Non teme un ritorno al passato e una Chiesa conservatrice, il vescovo di Foggia. “Sono molto tranquillo, non sono l’unico vista l’età ad aver visto tanti papi, che si succedevano. Da Paolo VI in poi. Ogni transizione porta dei cambiamenti, intanto credo che i processi iniziati da Giovanni XXIII e dai suoi successori siano abbastanza irreversibili, la Chiesa vive nel mondo contemporaneo, ci sporchiamo le scarpe e le mani con la vita di tutti in particolare dei poveri, sono processi irreversibili. Ho fiducia che i cardinali, e tra di loro ce ne sono tanti bravi, sceglieranno un grande successore. Noi crediamo fortemente che lo Spirito Santo entri in questo processo, viviamo questo momento di transizione con tristezza di aver perso un padre, ma con la fiducia del futuro”.
Tra i papabili alla successione di Papa Francesco insieme all’arcivescovo di Bologna e presidente della Cei Matteo Zuppi, membro della Comunità di Sant’Egidio, c’è anche il cardinale filippino Louis Antonio Tagle, che di recente è stato a Foggia per le celebrazioni del Saio delle stimmate di Padre Pio e ha officiato la Santa Messa nella parrocchia dell’Immacolata.
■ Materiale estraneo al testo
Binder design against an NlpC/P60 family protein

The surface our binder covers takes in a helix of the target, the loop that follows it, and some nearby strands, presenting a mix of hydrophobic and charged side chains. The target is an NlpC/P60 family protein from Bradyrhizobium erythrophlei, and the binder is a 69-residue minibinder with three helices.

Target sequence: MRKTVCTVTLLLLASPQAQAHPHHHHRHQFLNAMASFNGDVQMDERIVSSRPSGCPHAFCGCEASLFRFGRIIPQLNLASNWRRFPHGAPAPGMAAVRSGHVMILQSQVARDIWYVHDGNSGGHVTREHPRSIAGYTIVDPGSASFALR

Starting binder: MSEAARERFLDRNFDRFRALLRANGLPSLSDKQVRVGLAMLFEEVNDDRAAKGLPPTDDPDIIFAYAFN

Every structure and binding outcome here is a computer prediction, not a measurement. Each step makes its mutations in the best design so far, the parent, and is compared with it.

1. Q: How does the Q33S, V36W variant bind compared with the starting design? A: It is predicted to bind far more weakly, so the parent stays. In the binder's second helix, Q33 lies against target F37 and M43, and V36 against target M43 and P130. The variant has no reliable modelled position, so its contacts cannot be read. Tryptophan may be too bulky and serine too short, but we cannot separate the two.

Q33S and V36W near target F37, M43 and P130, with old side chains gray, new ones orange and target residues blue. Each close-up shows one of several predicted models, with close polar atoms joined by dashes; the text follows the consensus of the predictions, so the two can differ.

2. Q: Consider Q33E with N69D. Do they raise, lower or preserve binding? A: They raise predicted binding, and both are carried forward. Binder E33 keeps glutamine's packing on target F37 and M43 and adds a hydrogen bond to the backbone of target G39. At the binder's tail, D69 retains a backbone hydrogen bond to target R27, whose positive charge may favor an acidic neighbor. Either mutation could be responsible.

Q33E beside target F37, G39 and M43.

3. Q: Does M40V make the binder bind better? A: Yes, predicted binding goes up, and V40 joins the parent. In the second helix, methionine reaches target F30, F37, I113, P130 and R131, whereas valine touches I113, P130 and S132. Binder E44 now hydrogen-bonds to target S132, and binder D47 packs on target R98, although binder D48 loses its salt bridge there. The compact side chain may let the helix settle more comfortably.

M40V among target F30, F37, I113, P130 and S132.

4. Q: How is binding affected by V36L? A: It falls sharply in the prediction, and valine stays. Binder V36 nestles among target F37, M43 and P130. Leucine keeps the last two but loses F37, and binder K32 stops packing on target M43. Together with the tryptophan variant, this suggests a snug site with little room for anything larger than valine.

Ferretti è aperto a questa possibilità. “Tagle è un uomo di Dio, è un grande pastore, è stato arcivescovo di Manila e oggi governa un dicastero vaticano che segue la chiesa nel mondo, vicino a lui si potrebbero fare tanti altri nomi. Non li faccio perché sono veramente tanti che rappresenterebbero un buon papa”.
Con Papa Francesco, Ferretti condivideva il forte animo ambientalista. “Questa terra vive di agricoltura principalmente e dobbiamo unirci e dare acqua. C’è poi tutto il tema della salvaguardia dell’ambiente lottando contro chi abbandona rifiuti. Non so come si può vivere sapendo di star distruggendo il pianeta”.